── Data for this task
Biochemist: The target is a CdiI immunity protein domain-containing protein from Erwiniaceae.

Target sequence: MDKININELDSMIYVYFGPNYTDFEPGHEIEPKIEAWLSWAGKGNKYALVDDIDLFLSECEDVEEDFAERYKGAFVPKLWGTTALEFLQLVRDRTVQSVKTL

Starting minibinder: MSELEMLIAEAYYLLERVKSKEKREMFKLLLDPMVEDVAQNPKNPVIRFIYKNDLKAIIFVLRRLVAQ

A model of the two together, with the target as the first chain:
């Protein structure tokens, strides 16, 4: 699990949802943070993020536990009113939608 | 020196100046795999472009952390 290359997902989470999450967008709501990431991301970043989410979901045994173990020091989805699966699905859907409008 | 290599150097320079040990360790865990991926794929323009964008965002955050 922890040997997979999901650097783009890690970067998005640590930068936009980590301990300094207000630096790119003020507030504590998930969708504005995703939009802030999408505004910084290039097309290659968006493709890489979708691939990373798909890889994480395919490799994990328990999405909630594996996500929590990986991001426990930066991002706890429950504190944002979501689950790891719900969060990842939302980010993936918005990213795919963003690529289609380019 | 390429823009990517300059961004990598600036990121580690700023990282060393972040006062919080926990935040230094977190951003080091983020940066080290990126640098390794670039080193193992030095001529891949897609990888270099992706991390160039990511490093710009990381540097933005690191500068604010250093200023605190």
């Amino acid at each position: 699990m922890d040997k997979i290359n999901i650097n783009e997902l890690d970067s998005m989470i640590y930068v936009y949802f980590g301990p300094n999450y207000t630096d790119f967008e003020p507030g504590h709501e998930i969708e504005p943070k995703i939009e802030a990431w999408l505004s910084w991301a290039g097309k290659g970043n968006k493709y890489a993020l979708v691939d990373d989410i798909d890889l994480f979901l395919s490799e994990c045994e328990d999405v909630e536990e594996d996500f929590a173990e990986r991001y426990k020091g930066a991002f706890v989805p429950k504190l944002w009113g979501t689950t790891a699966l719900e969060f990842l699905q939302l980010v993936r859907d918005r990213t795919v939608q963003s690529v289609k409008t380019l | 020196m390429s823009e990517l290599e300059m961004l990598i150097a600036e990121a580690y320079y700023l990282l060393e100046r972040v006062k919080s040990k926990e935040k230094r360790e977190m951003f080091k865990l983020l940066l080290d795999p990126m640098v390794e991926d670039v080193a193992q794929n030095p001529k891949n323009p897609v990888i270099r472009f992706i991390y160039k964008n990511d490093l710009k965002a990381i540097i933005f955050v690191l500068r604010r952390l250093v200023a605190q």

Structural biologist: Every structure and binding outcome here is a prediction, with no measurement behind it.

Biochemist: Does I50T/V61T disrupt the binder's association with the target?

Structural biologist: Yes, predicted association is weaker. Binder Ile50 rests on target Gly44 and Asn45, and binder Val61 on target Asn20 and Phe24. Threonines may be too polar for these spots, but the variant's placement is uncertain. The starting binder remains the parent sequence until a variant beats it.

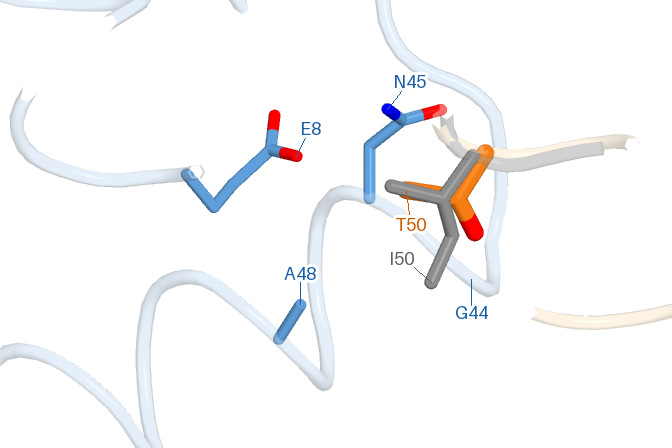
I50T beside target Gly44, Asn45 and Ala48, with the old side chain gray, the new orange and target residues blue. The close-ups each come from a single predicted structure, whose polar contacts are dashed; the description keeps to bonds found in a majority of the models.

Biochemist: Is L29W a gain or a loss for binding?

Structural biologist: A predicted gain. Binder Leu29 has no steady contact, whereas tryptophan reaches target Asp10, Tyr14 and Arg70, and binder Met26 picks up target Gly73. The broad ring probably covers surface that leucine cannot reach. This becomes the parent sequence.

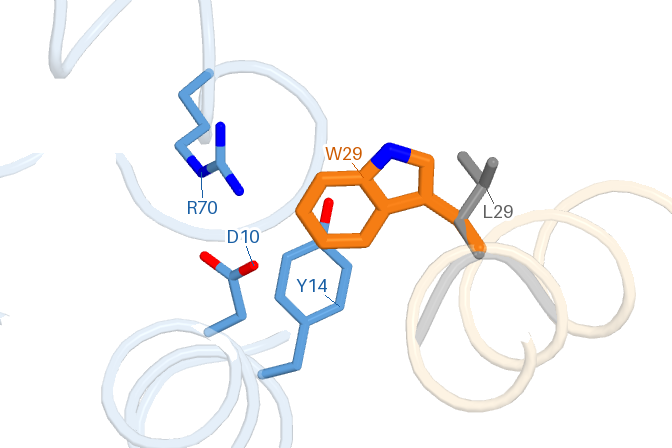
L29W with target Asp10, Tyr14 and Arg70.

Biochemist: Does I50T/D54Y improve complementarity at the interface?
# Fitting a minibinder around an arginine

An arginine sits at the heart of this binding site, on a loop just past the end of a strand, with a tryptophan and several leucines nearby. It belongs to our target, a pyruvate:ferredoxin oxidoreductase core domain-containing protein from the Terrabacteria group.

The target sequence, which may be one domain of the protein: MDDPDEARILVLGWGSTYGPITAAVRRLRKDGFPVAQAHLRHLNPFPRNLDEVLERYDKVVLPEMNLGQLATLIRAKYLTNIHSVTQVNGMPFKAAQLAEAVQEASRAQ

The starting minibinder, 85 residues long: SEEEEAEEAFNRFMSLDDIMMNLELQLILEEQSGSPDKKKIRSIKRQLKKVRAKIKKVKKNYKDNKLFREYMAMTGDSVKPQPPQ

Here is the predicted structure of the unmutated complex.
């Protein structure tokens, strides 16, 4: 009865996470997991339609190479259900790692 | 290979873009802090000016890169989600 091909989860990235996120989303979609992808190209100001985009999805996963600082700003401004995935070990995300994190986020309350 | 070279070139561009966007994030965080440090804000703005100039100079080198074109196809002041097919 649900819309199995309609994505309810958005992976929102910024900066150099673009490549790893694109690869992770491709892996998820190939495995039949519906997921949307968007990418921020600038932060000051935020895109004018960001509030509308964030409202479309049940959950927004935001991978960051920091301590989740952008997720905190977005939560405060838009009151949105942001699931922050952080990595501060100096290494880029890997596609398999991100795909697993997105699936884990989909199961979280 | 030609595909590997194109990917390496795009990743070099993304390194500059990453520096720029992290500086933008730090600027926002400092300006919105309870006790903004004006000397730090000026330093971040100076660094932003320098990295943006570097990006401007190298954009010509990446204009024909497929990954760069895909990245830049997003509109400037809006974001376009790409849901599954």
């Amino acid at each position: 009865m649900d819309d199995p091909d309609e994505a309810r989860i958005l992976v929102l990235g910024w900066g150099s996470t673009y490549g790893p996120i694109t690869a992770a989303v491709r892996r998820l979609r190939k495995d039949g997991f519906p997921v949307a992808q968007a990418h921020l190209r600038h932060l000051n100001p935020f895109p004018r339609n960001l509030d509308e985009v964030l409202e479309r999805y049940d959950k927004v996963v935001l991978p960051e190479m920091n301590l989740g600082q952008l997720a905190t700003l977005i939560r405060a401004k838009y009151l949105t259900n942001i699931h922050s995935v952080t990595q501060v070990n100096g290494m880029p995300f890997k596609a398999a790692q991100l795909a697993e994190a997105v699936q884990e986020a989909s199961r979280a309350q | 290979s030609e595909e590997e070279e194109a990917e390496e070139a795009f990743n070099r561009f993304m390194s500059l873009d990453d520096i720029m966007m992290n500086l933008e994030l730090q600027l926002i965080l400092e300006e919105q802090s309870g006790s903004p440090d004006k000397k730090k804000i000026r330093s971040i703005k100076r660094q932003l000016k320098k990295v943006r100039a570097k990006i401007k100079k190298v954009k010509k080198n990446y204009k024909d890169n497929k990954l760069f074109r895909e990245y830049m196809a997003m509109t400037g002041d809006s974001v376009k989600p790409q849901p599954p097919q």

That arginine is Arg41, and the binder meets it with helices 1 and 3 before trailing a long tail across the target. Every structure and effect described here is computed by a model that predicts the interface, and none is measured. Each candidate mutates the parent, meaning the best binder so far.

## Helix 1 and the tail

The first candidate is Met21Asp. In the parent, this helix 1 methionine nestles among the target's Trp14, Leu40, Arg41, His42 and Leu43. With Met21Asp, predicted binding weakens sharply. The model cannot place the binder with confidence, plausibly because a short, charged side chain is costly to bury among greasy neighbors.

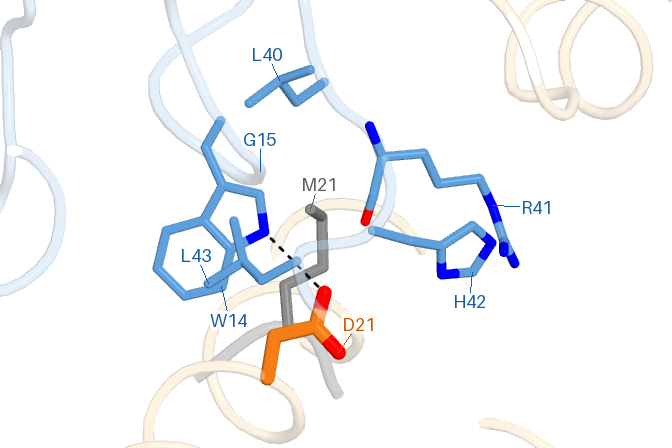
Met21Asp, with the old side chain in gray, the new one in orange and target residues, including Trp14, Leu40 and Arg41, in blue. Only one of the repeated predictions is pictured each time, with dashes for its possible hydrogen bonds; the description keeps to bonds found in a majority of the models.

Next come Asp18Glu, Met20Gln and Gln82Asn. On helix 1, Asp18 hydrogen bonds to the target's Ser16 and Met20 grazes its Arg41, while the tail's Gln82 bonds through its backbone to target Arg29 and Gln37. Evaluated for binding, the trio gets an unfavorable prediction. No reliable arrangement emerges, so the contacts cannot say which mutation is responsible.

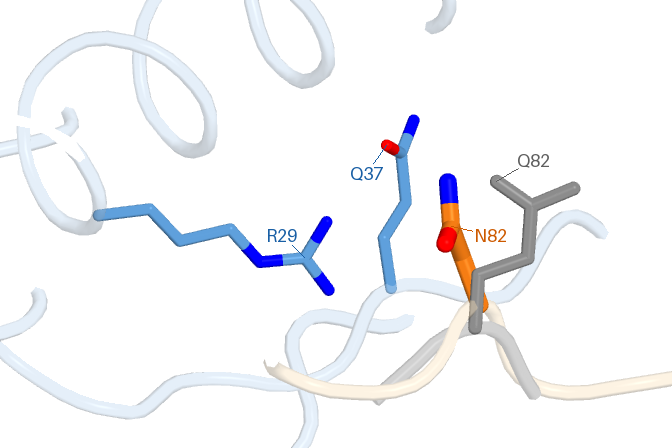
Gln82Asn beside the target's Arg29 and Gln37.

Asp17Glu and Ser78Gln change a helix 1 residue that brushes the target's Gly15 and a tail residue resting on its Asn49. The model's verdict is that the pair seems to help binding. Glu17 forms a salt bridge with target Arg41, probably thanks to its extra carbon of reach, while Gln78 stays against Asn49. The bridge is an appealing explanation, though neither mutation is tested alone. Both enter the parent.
────
** About this exercise **
Count how many lines of the listing include "Biochemist". Nothing but the number is wanted.

** Solution for this exercise **
4